### [Data]
*** Block opens ***

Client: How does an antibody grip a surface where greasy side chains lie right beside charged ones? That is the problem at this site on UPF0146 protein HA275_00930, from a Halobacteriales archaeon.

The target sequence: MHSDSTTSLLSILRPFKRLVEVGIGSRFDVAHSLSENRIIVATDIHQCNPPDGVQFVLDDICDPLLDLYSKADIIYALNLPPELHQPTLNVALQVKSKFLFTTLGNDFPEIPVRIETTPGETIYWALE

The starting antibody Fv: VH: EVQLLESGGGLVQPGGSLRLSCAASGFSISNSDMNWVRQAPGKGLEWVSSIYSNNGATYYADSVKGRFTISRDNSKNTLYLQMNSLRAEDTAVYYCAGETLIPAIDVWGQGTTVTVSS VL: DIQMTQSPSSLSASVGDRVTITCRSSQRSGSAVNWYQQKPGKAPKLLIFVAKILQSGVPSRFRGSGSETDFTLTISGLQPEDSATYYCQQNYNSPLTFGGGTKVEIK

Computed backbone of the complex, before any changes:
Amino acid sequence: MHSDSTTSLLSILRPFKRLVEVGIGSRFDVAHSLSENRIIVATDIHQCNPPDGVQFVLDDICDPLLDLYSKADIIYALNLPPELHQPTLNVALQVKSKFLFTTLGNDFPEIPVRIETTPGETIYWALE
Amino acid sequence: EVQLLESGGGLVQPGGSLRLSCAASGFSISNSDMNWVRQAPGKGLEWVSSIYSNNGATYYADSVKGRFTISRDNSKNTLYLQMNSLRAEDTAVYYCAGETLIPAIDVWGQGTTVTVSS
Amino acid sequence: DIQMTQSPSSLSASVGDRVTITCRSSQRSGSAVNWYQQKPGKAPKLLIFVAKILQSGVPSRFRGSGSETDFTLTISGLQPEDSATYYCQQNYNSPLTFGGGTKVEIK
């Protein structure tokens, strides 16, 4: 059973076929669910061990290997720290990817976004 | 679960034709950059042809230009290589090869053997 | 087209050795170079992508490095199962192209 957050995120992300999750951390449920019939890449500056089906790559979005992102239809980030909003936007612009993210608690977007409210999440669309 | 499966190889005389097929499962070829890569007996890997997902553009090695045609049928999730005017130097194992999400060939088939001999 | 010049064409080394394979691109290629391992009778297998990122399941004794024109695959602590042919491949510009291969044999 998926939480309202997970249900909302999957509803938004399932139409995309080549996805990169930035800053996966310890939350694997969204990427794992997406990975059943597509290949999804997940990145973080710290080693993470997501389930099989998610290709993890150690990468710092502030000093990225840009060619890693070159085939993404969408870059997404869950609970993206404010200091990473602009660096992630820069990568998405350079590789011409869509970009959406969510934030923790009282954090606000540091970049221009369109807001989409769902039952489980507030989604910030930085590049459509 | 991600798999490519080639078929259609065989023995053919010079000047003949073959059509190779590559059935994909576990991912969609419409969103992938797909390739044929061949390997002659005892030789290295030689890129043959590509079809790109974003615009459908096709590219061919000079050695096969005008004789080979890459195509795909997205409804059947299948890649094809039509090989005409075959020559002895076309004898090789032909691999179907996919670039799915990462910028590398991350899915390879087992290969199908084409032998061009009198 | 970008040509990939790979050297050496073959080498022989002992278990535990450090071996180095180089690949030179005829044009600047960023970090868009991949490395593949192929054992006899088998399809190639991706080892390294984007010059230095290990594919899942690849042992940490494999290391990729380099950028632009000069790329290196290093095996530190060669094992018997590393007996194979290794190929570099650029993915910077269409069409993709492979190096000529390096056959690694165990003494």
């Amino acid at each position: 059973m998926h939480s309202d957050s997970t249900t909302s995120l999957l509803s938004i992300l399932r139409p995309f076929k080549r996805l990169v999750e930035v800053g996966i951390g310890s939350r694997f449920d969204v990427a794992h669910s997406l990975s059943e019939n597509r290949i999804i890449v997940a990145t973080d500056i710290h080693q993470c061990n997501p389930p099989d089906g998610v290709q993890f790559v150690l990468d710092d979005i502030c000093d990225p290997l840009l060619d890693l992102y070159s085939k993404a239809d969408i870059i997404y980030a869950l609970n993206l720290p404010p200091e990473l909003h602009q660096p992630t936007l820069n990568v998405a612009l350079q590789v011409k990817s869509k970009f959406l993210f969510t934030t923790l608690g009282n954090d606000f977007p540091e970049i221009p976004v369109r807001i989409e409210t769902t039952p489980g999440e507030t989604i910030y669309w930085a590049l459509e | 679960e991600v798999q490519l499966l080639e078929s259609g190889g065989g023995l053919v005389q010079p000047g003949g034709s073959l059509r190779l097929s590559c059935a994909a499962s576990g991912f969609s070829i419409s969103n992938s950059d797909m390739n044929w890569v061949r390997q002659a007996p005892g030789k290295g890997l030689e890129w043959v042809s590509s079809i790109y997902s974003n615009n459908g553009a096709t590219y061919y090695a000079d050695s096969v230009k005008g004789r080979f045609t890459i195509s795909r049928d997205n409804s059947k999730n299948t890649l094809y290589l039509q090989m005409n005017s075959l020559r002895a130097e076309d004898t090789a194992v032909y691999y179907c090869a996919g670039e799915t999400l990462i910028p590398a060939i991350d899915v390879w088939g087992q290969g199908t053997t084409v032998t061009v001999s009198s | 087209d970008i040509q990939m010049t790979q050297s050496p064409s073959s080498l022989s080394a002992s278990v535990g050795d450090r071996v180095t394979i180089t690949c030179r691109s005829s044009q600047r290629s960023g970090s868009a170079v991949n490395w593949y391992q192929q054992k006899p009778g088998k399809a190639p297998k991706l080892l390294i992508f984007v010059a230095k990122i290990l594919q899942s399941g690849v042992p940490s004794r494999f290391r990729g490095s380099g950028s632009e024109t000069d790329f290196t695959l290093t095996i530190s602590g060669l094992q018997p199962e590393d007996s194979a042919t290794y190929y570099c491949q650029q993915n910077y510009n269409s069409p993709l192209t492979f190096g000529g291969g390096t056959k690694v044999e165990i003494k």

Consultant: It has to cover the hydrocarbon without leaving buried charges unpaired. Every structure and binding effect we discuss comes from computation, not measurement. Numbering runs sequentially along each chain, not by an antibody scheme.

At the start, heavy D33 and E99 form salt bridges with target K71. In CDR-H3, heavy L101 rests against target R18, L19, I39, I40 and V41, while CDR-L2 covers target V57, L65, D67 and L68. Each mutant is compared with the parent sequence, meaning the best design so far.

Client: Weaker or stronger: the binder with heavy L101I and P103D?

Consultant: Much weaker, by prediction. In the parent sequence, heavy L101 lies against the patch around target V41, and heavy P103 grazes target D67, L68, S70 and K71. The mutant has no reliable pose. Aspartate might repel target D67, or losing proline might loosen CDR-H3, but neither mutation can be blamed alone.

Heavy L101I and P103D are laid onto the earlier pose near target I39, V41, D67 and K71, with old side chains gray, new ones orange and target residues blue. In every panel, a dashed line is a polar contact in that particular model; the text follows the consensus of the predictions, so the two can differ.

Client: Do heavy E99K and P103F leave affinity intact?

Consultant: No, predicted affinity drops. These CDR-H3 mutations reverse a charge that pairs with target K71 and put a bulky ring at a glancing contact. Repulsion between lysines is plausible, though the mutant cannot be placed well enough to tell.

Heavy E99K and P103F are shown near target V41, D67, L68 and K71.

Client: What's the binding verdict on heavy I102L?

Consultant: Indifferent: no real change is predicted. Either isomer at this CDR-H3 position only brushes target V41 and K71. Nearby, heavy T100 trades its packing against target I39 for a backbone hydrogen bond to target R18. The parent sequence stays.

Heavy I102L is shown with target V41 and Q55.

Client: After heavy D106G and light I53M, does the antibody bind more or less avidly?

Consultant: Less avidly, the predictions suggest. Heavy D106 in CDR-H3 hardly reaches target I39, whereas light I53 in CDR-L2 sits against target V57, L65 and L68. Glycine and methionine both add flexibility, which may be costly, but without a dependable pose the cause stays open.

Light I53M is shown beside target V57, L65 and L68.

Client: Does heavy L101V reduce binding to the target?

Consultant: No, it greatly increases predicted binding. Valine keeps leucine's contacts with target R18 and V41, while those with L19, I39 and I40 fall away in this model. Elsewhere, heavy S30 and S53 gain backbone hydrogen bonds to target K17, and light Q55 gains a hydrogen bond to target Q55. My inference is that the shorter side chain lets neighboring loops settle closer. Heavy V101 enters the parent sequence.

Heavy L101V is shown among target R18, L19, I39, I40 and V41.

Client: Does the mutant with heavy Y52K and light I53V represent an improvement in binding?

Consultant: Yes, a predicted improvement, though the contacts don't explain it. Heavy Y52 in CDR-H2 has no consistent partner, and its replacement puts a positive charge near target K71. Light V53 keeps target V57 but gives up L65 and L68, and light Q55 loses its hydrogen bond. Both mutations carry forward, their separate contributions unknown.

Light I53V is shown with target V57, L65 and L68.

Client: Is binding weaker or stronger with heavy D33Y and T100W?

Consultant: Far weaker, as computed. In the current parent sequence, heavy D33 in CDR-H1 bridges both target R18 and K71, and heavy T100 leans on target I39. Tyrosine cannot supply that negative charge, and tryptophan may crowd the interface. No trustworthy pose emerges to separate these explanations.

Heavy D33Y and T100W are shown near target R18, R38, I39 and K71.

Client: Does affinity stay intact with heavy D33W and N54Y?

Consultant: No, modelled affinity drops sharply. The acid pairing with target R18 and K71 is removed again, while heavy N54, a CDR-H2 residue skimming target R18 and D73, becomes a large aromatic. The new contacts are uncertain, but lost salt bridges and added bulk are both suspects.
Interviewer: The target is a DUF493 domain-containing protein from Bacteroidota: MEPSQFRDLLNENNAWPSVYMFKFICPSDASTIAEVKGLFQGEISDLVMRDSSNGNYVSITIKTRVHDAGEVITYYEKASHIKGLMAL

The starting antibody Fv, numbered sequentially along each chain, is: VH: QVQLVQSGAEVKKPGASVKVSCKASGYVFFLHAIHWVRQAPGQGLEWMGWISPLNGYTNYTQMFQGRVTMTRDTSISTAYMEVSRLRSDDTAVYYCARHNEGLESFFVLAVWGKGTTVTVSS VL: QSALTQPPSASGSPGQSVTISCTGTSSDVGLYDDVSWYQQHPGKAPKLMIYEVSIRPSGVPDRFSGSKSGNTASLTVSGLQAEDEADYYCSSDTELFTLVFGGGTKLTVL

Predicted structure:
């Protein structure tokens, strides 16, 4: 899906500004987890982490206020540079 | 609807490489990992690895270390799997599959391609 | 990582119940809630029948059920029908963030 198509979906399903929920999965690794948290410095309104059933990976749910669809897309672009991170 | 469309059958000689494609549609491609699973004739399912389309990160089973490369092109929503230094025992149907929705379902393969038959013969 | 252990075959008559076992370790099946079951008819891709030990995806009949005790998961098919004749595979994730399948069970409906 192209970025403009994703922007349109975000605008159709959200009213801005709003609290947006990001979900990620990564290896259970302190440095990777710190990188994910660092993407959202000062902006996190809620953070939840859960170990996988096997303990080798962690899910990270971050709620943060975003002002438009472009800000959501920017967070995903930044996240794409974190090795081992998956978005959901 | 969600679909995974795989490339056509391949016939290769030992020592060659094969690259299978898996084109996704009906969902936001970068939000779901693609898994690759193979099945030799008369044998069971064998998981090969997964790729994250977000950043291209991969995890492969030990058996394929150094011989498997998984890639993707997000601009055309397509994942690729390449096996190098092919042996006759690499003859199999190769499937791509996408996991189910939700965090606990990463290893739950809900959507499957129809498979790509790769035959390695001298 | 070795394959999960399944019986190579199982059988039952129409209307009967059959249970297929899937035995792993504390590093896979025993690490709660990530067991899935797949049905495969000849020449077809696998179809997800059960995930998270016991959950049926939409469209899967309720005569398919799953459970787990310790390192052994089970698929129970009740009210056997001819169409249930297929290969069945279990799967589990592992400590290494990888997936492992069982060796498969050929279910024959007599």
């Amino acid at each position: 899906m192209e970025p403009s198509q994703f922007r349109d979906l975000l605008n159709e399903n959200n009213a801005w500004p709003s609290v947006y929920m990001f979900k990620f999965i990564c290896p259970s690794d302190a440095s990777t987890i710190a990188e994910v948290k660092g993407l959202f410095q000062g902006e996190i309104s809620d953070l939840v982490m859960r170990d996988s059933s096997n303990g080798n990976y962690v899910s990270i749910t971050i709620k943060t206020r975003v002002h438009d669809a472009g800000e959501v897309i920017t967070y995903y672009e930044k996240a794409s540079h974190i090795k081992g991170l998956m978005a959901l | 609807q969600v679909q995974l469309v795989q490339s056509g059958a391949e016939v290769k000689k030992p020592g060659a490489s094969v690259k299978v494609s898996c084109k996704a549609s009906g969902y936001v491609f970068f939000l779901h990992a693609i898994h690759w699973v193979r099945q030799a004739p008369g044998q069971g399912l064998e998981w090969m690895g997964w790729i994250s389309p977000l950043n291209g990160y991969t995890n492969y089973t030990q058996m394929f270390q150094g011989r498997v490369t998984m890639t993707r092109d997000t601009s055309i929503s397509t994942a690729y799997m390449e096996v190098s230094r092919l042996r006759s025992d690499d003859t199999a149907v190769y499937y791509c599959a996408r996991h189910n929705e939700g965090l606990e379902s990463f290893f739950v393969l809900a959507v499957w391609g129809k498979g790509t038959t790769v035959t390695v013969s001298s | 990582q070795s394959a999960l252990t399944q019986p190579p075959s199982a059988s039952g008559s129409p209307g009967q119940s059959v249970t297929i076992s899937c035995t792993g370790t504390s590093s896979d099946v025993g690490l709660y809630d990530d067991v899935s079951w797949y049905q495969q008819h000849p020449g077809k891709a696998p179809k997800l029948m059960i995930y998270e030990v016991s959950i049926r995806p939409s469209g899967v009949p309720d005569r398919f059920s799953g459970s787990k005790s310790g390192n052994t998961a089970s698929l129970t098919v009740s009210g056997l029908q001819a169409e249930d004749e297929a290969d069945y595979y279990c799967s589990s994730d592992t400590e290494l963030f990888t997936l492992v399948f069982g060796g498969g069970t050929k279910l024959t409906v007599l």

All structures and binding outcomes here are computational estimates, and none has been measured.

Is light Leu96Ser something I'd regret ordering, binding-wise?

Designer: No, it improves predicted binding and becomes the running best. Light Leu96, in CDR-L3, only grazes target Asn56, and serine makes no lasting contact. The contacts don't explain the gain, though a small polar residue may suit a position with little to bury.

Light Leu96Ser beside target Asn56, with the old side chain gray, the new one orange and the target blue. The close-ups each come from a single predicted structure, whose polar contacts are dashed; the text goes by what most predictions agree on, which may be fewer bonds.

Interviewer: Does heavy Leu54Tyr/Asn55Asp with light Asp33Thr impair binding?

*** Block closes ***

### [Work item]
The reply should hold only the lines of the listing above starting at the line containing "Light I53M is" and ending at the line containing "Client: Does the", exactly as written.

### [Worked solution]
Light I53M is shown beside target V57, L65 and L68.

Client: Does heavy L101V reduce binding to the target?

Consultant: No, it greatly increases predicted binding. Valine keeps leucine's contacts with target R18 and V41, while those with L19, I39 and I40 fall away in this model. Elsewhere, heavy S30 and S53 gain backbone hydrogen bonds to target K17, and light Q55 gains a hydrogen bond to target Q55. My inference is that the shorter side chain lets neighboring loops settle closer. Heavy V101 enters the parent sequence.

Heavy L101V is shown among target R18, L19, I39, I40 and V41.

Client: Does the mutant with heavy Y52K and light I53V represent an improvement in binding?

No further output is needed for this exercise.